● **Records from a data collection**:
· · · · · · ·

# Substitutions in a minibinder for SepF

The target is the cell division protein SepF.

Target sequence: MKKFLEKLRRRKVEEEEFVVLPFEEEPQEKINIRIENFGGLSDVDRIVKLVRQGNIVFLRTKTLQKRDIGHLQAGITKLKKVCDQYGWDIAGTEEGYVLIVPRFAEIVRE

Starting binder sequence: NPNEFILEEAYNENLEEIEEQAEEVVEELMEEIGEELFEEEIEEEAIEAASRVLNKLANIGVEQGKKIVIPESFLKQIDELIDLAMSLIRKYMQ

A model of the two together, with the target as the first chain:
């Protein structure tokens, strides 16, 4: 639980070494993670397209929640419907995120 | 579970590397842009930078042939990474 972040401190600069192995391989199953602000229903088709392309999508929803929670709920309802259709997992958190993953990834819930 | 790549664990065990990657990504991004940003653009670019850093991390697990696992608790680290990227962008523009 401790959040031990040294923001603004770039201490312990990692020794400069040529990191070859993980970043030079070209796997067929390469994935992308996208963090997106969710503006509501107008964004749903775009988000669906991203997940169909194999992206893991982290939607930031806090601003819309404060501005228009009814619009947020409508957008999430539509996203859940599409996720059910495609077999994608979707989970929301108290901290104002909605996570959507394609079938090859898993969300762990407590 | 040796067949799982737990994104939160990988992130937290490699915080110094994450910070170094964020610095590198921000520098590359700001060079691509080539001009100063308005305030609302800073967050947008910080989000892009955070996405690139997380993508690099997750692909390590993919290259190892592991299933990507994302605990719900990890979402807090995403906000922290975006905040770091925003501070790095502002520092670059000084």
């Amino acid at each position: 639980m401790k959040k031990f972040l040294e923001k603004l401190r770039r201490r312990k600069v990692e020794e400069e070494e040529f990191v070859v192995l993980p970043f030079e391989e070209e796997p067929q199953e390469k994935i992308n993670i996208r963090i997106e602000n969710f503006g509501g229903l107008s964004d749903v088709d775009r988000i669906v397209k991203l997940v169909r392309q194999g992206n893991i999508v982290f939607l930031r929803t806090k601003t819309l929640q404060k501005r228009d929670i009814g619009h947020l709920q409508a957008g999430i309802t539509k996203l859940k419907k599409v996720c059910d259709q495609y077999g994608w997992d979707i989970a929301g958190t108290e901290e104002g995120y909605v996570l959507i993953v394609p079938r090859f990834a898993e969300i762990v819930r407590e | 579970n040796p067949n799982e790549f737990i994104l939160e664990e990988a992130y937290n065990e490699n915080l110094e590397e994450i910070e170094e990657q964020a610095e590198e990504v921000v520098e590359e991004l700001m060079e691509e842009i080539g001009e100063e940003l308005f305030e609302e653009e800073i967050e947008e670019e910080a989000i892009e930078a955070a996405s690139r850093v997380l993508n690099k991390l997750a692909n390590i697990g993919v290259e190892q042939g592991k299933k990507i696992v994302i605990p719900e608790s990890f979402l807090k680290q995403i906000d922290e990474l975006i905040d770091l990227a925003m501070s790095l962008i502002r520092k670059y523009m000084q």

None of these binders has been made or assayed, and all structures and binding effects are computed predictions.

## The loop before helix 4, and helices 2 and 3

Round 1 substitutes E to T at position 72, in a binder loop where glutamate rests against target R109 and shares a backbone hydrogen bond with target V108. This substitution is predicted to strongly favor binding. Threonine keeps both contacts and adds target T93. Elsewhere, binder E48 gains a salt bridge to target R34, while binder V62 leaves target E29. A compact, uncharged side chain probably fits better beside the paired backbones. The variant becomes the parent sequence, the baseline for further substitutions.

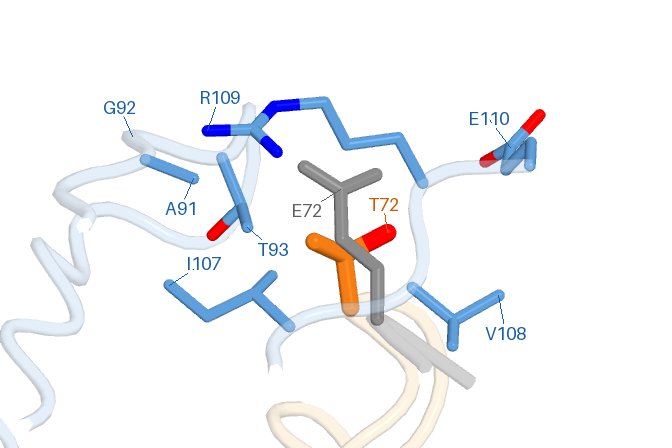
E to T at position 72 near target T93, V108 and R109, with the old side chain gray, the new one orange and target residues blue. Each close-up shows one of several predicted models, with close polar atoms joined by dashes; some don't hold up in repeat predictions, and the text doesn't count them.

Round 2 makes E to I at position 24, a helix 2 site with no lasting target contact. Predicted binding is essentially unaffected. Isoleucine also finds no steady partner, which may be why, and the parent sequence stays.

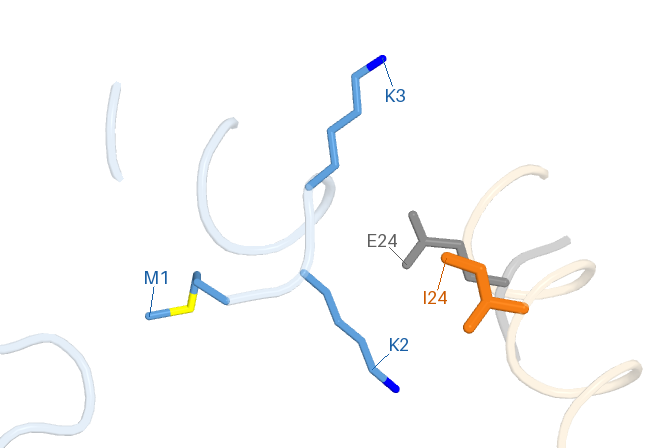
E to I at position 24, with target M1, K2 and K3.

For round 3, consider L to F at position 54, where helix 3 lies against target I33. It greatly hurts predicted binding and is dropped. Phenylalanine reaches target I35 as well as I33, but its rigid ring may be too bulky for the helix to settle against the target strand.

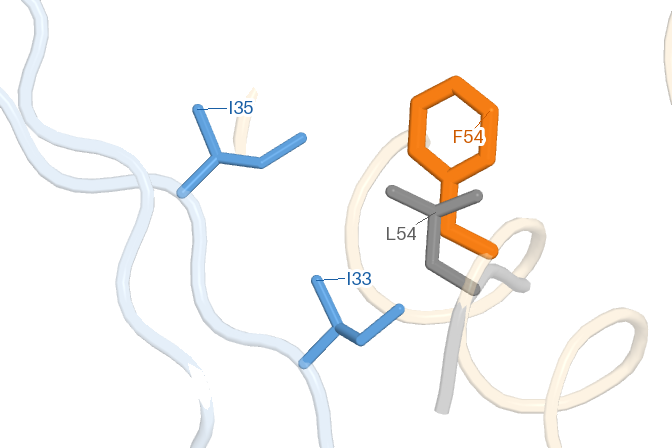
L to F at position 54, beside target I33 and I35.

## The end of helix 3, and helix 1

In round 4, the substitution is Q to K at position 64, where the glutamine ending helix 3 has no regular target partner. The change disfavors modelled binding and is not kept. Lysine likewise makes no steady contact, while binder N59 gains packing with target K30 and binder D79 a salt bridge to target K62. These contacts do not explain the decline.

· · · · · · ·

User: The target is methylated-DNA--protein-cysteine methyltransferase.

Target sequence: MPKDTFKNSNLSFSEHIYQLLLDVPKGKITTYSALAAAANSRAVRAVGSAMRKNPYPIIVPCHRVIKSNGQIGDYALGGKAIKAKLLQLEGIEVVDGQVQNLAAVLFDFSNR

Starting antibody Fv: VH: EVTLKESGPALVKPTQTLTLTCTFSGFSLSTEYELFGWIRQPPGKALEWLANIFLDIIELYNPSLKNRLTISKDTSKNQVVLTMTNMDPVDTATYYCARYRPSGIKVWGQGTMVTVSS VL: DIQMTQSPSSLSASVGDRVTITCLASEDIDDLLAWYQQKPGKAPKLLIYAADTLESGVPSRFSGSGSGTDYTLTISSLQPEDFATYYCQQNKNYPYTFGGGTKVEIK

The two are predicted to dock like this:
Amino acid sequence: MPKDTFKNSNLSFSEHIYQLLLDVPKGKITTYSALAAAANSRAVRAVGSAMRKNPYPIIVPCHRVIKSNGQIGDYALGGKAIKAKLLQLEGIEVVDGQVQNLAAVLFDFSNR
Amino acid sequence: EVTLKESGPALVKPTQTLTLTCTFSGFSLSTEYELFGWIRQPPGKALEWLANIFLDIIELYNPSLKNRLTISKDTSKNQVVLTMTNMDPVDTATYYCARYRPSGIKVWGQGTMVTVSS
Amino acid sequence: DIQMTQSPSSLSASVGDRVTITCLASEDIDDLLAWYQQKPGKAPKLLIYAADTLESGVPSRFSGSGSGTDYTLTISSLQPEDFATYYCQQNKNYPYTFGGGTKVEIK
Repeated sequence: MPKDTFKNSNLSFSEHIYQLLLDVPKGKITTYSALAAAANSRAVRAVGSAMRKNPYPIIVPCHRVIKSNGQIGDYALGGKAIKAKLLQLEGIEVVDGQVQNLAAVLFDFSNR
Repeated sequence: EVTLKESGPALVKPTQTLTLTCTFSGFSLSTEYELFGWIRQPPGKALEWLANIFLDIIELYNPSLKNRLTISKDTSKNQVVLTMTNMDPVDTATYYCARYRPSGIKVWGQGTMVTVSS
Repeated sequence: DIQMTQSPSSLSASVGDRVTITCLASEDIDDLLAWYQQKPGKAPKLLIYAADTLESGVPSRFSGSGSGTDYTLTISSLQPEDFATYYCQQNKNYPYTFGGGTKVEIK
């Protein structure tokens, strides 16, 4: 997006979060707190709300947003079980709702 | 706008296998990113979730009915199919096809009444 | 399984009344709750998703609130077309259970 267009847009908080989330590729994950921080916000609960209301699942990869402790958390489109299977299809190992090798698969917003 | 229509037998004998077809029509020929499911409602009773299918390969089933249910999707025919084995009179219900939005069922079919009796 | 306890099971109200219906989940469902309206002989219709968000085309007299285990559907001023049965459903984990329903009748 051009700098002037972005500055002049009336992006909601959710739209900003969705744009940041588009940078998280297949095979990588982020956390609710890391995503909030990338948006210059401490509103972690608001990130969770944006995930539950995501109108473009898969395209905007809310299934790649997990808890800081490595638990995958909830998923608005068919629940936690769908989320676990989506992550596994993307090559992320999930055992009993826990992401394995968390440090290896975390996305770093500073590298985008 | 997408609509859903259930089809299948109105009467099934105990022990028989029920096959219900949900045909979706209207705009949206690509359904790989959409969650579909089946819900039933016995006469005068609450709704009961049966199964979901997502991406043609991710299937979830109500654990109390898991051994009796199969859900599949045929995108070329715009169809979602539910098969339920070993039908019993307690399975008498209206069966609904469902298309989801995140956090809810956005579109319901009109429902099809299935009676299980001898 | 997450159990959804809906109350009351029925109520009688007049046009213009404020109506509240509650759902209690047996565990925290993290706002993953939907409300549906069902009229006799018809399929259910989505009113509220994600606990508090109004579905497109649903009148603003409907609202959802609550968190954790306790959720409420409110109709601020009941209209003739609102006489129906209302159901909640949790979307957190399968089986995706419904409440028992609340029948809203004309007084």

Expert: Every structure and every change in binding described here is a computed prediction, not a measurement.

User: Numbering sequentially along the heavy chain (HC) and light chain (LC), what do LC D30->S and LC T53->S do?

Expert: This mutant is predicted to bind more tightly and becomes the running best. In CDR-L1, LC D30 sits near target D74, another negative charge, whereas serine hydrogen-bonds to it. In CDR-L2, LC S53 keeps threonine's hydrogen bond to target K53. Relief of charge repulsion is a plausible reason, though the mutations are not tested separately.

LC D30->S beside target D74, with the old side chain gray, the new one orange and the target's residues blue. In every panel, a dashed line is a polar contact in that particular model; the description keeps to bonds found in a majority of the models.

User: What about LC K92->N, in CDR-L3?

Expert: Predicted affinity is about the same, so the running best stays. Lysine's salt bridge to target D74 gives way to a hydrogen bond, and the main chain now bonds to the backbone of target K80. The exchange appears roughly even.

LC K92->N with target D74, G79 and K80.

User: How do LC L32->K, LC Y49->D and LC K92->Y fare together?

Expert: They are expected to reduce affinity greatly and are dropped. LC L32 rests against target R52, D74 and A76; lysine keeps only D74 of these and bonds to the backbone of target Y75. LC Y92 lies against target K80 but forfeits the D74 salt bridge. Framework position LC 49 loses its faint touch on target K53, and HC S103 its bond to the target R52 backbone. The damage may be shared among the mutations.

· · · · · · ·

● **Task**:
Starting at the line above that contains "# Substitutions in a minibinder for SepF", write out each line exactly until the line that contains "A model of the" has been written, and stop there.

● **Answer for this exercise**:
# Substitutions in a minibinder for SepF

The target is the cell division protein SepF.

Target sequence: MKKFLEKLRRRKVEEEEFVVLPFEEEPQEKINIRIENFGGLSDVDRIVKLVRQGNIVFLRTKTLQKRDIGHLQAGITKLKKVCDQYGWDIAGTEEGYVLIVPRFAEIVRE

Starting binder sequence: NPNEFILEEAYNENLEEIEEQAEEVVEELMEEIGEELFEEEIEEEAIEAASRVLNKLANIGVEQGKKIVIPESFLKQIDELIDLAMSLIRKYMQ

A model of the two together, with the target as the first chain:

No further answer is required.